There are some recreations that are so far from conducing to his service, that they may make more for the incensing of his wrath: as drinking and gaming, which though in themselves lawful, yet, as they often prove an occasion of swearing, lying, cheating, and contention amongst men, and by consequence of wrath in God; so they ought, by all means, to be shunned and avoided. Indeed, it may be questioned, whether gaming be ever a lawful recreation? For, either it is a lottery, or not. If it be a lottery, it is not lawful, because it is a great presumption and sin to set God at work to recreate ourselves; for poor nothings to employ the chiefest good, immediately to determine such 181frivolous and trifling impertinencies. If it be not a lottery, then it is not a pure recreation, for if it depends upon man’s wit and study, it exercises his brain and spirits, as much as it’ he were about other things: so that being on one side not lawful, on the other side no recreation; it can on no side be a lawful recreation.
For what is the end of recreation, but to revive my languishing spirits, to let them rest and be quiet a little, when they are .tired with too much exercise, that they be fresher, livelier, and fitter for work afterwards? hence it is, that God indeed hath provided a recreation for all sensible creatures; sleep, which is the rest of the spirits in the nerves. When the little animal spirits have been all the day running up and down upon the soul’s errands, to lie down still and quiet, is a great refreshment and revivement to them, provided still, that it be moderately used. Whereas the indulging ourselves too much in it, is rather a clogging and stupifying of them: as we see in our bodies, which, when not accustomed to, are most averse from, and unfit for exercise.
So that the chief and only time for recreation, is, when my spirits are either weary with labour and study, or else called in to some necessary employment in some other place; as at and after meals, especially such as are of a hard digestion; for then the spirits have enough to do, to turn the food we eat into good nourishment. And, therefore, the intenseness of study, running, wrestling, and such like violent exercises, are not proper at such a time; because in studying, we draw the spirits from the stomach to the head; so in the other exercises, such as moderate walking, conference, 182and free discourse about common but necessary points, we send them from the stomach into other parts of the body, where they are to be set on work.

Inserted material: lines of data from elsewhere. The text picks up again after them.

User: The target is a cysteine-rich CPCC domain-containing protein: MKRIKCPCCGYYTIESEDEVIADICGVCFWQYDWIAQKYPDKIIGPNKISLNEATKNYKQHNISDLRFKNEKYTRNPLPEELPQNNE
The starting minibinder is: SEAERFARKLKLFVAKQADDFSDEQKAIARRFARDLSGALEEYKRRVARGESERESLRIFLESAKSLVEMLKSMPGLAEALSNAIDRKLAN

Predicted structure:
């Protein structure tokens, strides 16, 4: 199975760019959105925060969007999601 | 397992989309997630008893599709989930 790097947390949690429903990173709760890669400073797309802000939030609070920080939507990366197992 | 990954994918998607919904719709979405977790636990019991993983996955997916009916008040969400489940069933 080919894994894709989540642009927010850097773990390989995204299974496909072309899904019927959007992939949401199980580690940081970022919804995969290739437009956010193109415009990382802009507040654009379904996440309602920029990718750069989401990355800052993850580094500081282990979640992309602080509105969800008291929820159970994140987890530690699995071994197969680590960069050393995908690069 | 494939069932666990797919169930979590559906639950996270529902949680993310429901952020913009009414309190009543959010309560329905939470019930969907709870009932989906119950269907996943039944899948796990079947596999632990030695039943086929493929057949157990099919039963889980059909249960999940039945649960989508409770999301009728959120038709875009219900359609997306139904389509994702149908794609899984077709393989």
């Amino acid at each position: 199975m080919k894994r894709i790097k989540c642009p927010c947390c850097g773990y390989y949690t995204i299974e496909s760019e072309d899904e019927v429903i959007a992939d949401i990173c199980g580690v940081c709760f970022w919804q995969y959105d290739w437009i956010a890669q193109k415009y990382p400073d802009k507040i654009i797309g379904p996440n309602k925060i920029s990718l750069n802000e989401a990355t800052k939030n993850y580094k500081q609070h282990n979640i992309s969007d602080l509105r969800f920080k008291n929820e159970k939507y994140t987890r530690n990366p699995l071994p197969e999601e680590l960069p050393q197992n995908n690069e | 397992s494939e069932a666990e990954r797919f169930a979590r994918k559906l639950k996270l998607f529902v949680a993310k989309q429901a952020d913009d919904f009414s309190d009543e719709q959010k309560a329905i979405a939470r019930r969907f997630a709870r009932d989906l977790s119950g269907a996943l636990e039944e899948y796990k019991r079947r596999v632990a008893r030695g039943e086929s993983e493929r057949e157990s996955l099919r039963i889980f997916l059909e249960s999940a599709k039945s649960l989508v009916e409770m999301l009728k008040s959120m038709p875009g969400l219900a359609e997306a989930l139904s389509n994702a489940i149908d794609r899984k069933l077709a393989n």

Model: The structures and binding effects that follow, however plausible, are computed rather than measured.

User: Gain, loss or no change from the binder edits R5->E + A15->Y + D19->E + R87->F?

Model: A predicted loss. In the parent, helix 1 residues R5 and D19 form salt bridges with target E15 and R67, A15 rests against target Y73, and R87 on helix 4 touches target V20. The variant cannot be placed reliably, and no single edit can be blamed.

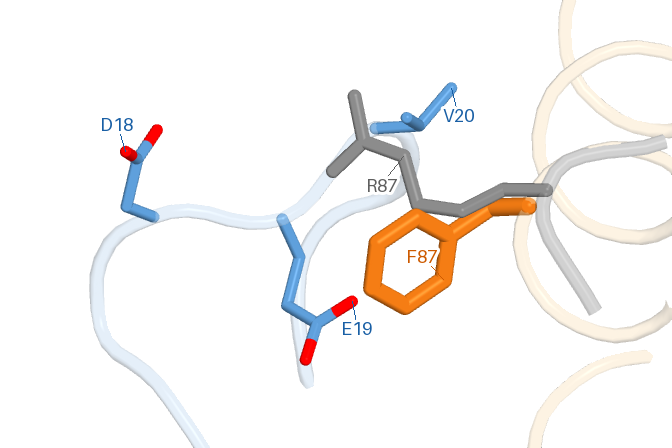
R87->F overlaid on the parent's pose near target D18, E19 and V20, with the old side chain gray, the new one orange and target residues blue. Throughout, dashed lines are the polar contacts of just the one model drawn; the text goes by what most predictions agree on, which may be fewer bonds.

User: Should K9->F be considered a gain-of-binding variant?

But, that which I have found the best recreation, both to my body and mind, whensoever either of them stands in need of it, is music, which exercises, at once, both my body and my soul; especially when I play myself. For then, methinks, the same motion that my hand makes upon the instrument, the instrument makes upon my heart; it calls in my spirits, composes my thoughts, delights my ear, recreates my mind, and so, not only fits me for after business, but fills my heart, at the present, with pure and useful thoughts, so that when the music sounds the sweetliest in my ears, truth commonly flows the clearest into my mind. And hence it is, that I find my soul is become more harmonious, by being accustomed so much to harmony, and so averse to all manner of discord, that the least jarring sounds, either in notes or words, seem very harsh and unpleasant to me.
That there is something more than ordinary in music, appears from David’s making use of it, for driving away the evil spirit from Saul, and Elisha for the bringing of the good spirit upon himself. From which I am induced to believe, that there is really a sort of secret and charming power in it, that naturally dispels, from the mind, all or most of those black humours, which the evil spirit uses to brood upon, and by composing it into a more regular, sweet, and docible disposition, renders it the fitter for the Holy Spirit to work upon, the more susceptible of divine grace, and more faithful messenger, whereby to convey truth to the understanding. But however that be, I must necessarily acknowledge, 183that of all recreations, that is by far the more suitable to my temper and disposition, in that it is not only an exercise to my body, but to my mind too; my spirits being thereby made the more nimble and active, and, by consequence, the fitter to wait upon my soul, and be employed by her, in whatever business she is engaged.
But in this and all other recreations, I must always take care not to exceed my measure, either in point of time or intention; I must not follow them too close, nor spend too many hours in them, but still resolve to use them, as they may not become a snare to me, but answer the ends for which they were designed, that when God shall call me to it, I may give him as good an account of my recreations, as of my necessary duties.